The idea is to assess car safety on a host of new technologies that can stop risky driving behaviors before they even happen. As a result, NCAP testing will become more stringent and vehicles that do not include these features will likely receive a lower rating. Like David Zipper, a visiting scholar at Harvard’s Kennedy School and a passionate advocate for automotive safety, written in Bloomberg Last year:
From the start, NCAP has been a consumer education program intended to help Americans understand the relative safety of new automobiles before making a purchase. Automakers can ignore NCAP if they wish, but federal law requires that its ratings be placed on vehicle window stickers at auto dealerships…Automakers eagerly seek out the best five-star NCAP ratings, and they brag when they get them.
Still, NHTSA’s new proposals may not go far enough. As Zipper notesthe agency says it will “run tests” to determine whether to include automatic emergency braking for cyclists, as its European counterparts do.
The new proposals come amid a tragic – but entirely predictable – rise in the number of road deaths. Even though fewer Americans were driving on the road during the pandemic, nearly 39,000 people were killed in 2020 – the highest death toll since 2007. And 2021 is shaping up to be another banner year, with nearly 32,000 people dead from January to September. (NHTSA always collects data for the last three months of the year.)
The past few years have been particularly bloody for pedestrians and cyclists. In 2020, cyclist fatalities increased by more than 9%, reaching the highest number since 1987. Fatalities in cities increased by almost 9% and pedestrian fatalities approached 4%, the highest number bred since 1989.
“There is a crisis on America’s roads: 3,000 people die every month, and the numbers have only gotten worse in recent years,” US Transportation Secretary Pete Buttigieg said in a statement. “These significant changes will help save lives on our roads by ensuring consumers have the information they need about the latest safety technologies when purchasing a new vehicle.”
The correlation between vehicle design and pedestrian fatalities is quite clear. The most popular types of vehicles, SUVs and pickup trucks, are generally the most dangerous. While SUV drivers are slightly safer, the number of pedestrians killed by these drivers has skyrocketed 81% over the past decade, according to a report released a few years ago by the Insurance Institute for Highway. Safety.

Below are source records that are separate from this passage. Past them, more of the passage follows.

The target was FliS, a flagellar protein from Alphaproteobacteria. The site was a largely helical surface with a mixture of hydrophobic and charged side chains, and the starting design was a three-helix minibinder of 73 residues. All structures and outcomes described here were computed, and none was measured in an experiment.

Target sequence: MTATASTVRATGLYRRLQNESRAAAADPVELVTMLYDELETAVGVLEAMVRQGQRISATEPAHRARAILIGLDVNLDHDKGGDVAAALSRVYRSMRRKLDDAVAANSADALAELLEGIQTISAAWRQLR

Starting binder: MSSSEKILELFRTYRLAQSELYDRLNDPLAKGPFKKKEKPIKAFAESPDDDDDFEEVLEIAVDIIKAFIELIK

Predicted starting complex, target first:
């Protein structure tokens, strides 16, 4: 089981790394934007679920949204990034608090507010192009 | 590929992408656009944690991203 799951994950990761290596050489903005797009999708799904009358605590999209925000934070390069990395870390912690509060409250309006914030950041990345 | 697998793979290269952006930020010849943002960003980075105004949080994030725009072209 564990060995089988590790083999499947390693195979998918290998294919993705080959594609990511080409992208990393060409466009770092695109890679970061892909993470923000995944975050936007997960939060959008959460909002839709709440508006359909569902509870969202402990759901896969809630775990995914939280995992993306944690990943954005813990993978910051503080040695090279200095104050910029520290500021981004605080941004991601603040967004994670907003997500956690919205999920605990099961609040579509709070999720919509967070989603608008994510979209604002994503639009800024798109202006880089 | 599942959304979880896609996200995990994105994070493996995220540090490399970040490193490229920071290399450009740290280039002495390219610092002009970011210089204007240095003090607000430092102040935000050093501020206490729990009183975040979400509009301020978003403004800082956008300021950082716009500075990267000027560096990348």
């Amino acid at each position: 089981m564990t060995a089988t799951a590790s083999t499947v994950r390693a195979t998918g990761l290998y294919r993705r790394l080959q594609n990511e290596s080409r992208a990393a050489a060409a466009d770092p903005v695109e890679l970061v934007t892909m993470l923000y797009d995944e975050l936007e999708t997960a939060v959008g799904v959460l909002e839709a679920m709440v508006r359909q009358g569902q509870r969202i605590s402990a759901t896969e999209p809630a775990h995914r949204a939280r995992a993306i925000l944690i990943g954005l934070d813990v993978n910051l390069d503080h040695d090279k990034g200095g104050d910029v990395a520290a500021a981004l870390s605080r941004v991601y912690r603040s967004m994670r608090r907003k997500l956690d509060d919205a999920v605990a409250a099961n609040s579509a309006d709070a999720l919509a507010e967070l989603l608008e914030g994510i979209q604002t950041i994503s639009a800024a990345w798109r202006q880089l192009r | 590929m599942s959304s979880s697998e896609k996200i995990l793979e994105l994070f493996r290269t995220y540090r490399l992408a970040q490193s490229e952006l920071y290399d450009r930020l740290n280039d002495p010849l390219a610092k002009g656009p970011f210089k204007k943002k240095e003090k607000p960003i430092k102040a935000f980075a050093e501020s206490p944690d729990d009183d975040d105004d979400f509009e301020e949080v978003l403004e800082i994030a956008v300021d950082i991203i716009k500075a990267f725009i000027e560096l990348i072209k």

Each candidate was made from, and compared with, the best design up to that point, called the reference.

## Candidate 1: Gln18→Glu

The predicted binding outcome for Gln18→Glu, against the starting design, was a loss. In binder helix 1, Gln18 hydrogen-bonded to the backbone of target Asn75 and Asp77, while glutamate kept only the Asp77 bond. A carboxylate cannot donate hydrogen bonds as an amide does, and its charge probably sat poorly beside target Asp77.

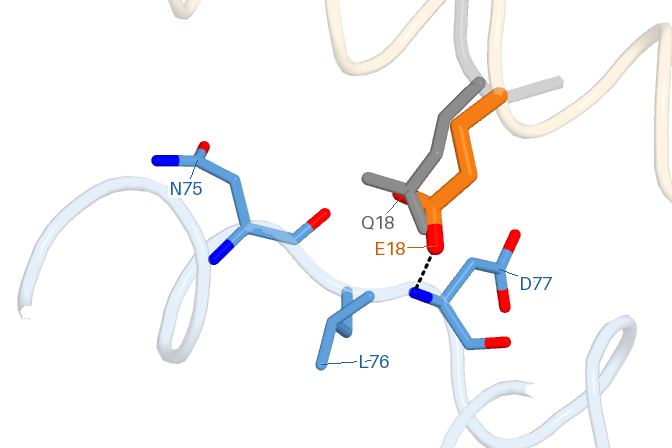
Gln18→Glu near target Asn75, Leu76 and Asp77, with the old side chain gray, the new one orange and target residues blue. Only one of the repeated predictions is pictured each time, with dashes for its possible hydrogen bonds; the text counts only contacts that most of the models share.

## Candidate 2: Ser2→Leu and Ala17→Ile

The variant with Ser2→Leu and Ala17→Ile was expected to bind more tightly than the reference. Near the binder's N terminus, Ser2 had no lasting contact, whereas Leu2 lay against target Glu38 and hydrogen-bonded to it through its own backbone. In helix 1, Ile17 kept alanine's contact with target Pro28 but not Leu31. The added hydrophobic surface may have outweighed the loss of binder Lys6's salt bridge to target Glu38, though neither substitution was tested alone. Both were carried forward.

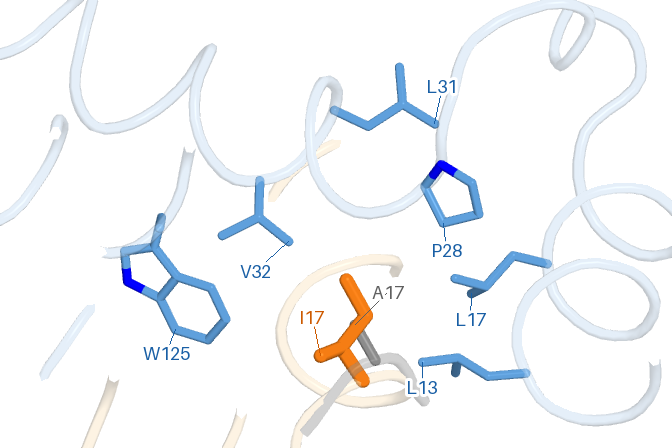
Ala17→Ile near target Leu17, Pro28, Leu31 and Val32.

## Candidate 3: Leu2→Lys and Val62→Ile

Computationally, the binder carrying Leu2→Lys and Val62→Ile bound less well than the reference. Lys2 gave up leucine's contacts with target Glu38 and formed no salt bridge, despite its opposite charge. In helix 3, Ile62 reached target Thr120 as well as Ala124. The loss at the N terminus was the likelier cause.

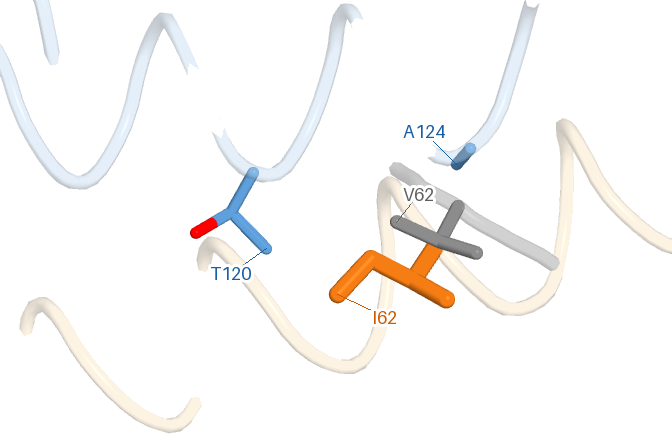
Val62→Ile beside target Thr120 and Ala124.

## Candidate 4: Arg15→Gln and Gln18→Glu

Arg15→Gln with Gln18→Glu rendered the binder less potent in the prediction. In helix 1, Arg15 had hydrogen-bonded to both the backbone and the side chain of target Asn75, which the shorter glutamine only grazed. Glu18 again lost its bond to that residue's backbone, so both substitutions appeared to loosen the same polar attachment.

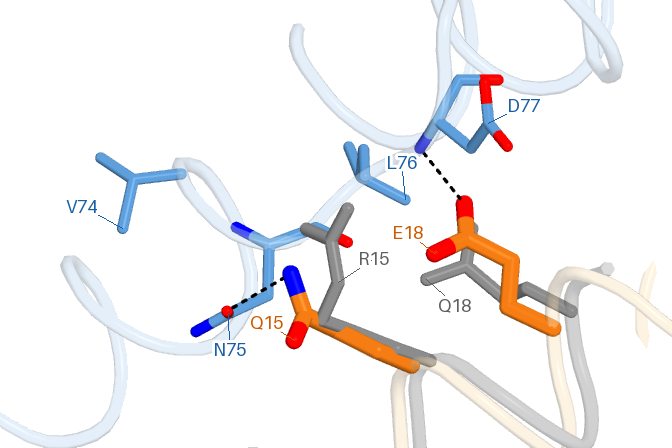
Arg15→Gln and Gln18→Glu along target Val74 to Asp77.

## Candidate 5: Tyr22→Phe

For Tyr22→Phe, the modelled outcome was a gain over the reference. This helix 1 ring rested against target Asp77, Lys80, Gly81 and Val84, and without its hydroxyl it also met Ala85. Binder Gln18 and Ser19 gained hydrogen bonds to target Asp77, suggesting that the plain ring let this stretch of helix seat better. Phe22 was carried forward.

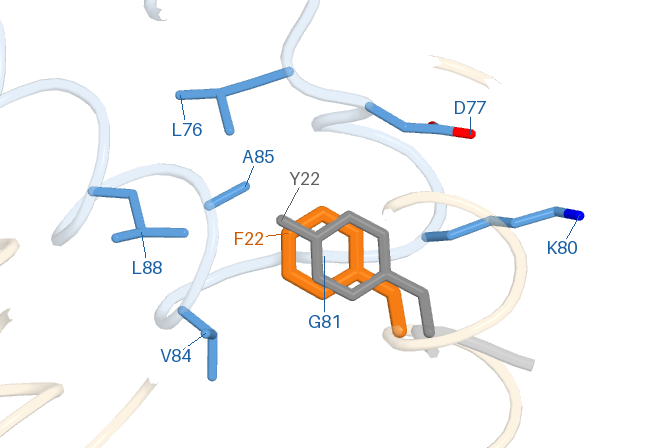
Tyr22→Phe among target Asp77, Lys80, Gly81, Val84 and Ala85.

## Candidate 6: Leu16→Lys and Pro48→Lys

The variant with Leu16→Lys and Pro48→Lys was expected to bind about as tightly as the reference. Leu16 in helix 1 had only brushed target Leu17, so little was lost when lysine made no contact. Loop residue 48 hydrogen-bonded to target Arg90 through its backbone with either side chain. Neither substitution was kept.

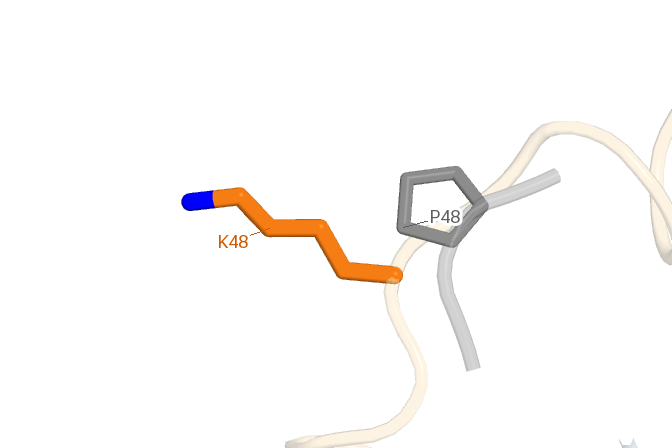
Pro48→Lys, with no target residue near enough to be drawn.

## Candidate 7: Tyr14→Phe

This is mainly due to the way SUVs are designed: larger bodies and taller cars mean that pedestrians are more susceptible to fatal blows to the head and torso. Higher clearances mean victims are more likely to be trapped under a high-speed SUV instead of being pushed over the hood or side.
A revised NCAP could penalize vehicles designed in this deadly manner. This could have a huge impact on current SUV and truck design – but only if NHTSA sticks to its guns and embraces these proposals.